La vida es
una extraña enfermedad que no se cura ni con la muerte, como creía Lovecraft.
Cinco años después del confinamiento por la covid aún seguimos dándole vueltas a
los muertos olvidados y a los vivos inolvidables, es decir, los cínicos al
mando de la situación. Sean de derechas o de izquierdas, o del centro político,
los gobernantes fallaron estrepitosamente, demostraron que no valen para gestionar,
no tienen capacidad, solo afán de poder, y la pifiaron.
No se puede
negar, sin embargo, que hemos aprendido mucha filosofía desde entonces. Hemos
comprendido el poder del horror que alberga un ser insignificante como un virus,
una criatura diminuta que revela nuestro papel prescindible en el mundo. Y hemos
aprendido a medir el escaso valor de nuestra vida en el precio exorbitante de las
vacunas y las mascarillas salvadoras y los incontables beneficios de las empresas
farmacéuticas.
Hoy también
sabemos cosas que preferiríamos ignorar. Suponemos que la pandemia procedía de
un laboratorio chino financiado con capital internacional. Pensamos que el
origen artificial del virus fue encubierto como un secreto vergonzoso con el
fin de ocultar la complicidad de las corporaciones interesadas en el
experimento científico. Sabemos, además, que nuestros poderes trataron de
engañarnos sobre la peligrosidad del virus en un primer momento y que sus
portavoces mediáticos tildaron de aguafiestas a quienes trataban de alertar
sobre la amenaza real que se nos venía encima.
Y, sobre
todo, sabemos una cosa que nos impulsa a vivir en este estado de ansiedad y sobreexcitación
constantes. Una sola cosa hemos aprendido de verdad y es a la que más miedo le
tenemos. Auténtico terror.

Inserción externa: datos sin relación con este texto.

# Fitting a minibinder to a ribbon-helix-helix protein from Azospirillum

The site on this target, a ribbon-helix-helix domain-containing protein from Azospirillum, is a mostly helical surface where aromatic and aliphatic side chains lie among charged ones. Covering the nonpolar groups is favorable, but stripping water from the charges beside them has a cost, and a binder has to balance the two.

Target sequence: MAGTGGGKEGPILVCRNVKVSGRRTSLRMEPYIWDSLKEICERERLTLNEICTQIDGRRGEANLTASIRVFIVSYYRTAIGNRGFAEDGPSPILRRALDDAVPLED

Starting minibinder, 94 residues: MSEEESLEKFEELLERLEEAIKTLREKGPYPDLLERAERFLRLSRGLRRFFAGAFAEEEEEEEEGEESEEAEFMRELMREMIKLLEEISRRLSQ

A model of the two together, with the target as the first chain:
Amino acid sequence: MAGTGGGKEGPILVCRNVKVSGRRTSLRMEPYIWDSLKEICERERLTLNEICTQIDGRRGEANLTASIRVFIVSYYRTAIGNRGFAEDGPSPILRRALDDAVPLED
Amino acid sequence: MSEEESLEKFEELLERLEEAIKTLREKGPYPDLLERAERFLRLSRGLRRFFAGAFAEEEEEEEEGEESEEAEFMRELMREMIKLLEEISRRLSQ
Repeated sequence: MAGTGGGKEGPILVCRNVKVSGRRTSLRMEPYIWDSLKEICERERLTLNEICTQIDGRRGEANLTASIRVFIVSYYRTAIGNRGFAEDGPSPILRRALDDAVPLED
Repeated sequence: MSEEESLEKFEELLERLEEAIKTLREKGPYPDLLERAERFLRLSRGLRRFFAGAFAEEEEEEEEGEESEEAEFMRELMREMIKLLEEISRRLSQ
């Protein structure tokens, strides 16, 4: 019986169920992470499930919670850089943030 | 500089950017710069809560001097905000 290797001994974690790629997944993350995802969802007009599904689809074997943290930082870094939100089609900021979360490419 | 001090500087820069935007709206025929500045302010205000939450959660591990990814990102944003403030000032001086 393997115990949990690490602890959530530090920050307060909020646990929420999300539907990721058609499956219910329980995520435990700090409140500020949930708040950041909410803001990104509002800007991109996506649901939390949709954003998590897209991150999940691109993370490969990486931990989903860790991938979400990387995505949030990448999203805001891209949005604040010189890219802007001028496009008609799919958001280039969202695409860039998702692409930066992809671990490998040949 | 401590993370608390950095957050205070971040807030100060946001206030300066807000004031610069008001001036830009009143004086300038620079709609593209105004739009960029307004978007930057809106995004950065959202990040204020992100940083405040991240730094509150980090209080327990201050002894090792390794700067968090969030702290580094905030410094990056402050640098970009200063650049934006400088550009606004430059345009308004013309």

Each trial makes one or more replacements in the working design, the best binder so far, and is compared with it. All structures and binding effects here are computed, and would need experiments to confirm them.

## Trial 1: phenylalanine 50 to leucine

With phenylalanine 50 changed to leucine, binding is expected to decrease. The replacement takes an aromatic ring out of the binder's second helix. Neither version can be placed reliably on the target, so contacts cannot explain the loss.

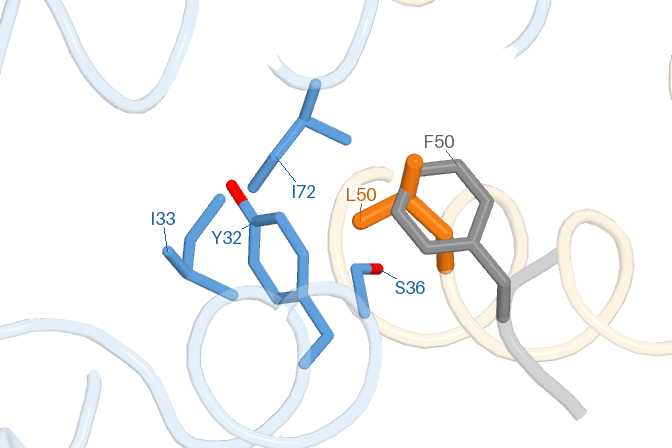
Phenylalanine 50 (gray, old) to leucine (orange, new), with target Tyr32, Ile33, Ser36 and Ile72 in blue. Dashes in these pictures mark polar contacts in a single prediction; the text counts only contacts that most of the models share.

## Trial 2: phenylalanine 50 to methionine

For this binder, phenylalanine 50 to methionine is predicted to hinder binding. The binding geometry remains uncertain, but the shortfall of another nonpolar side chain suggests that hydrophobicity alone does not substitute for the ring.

Si ocurriera otra vez, si volviera a aparecer en el
horizonte de nuestra desgracia una pandemia, los que mandan, los que nos
representan, los líderes autistas que toman decisiones rodeados de cientos de
asesores y de supuestas comisiones de expertos, esos mismos, sí, cometerían
errores similares, una vez más, mentirían con el mismo descaro, nos encerrarían
impunemente para salvarse ellos y su dudosa reputación.
Ha vuelto a pasar con la dana valenciana. Condenen o no a los irresponsables que no tomaron las medidas adecuadas para evitar la catástrofe, antes y después, nadie hace nada, ni en el gobierno central ni en el autonómico, nada de nada, para que no se repita la riada mortal cuando caiga el diluvio de nuevo desde un cielo que ha dejado de juzgarnos porque ya le damos igual. Somos incorregibles.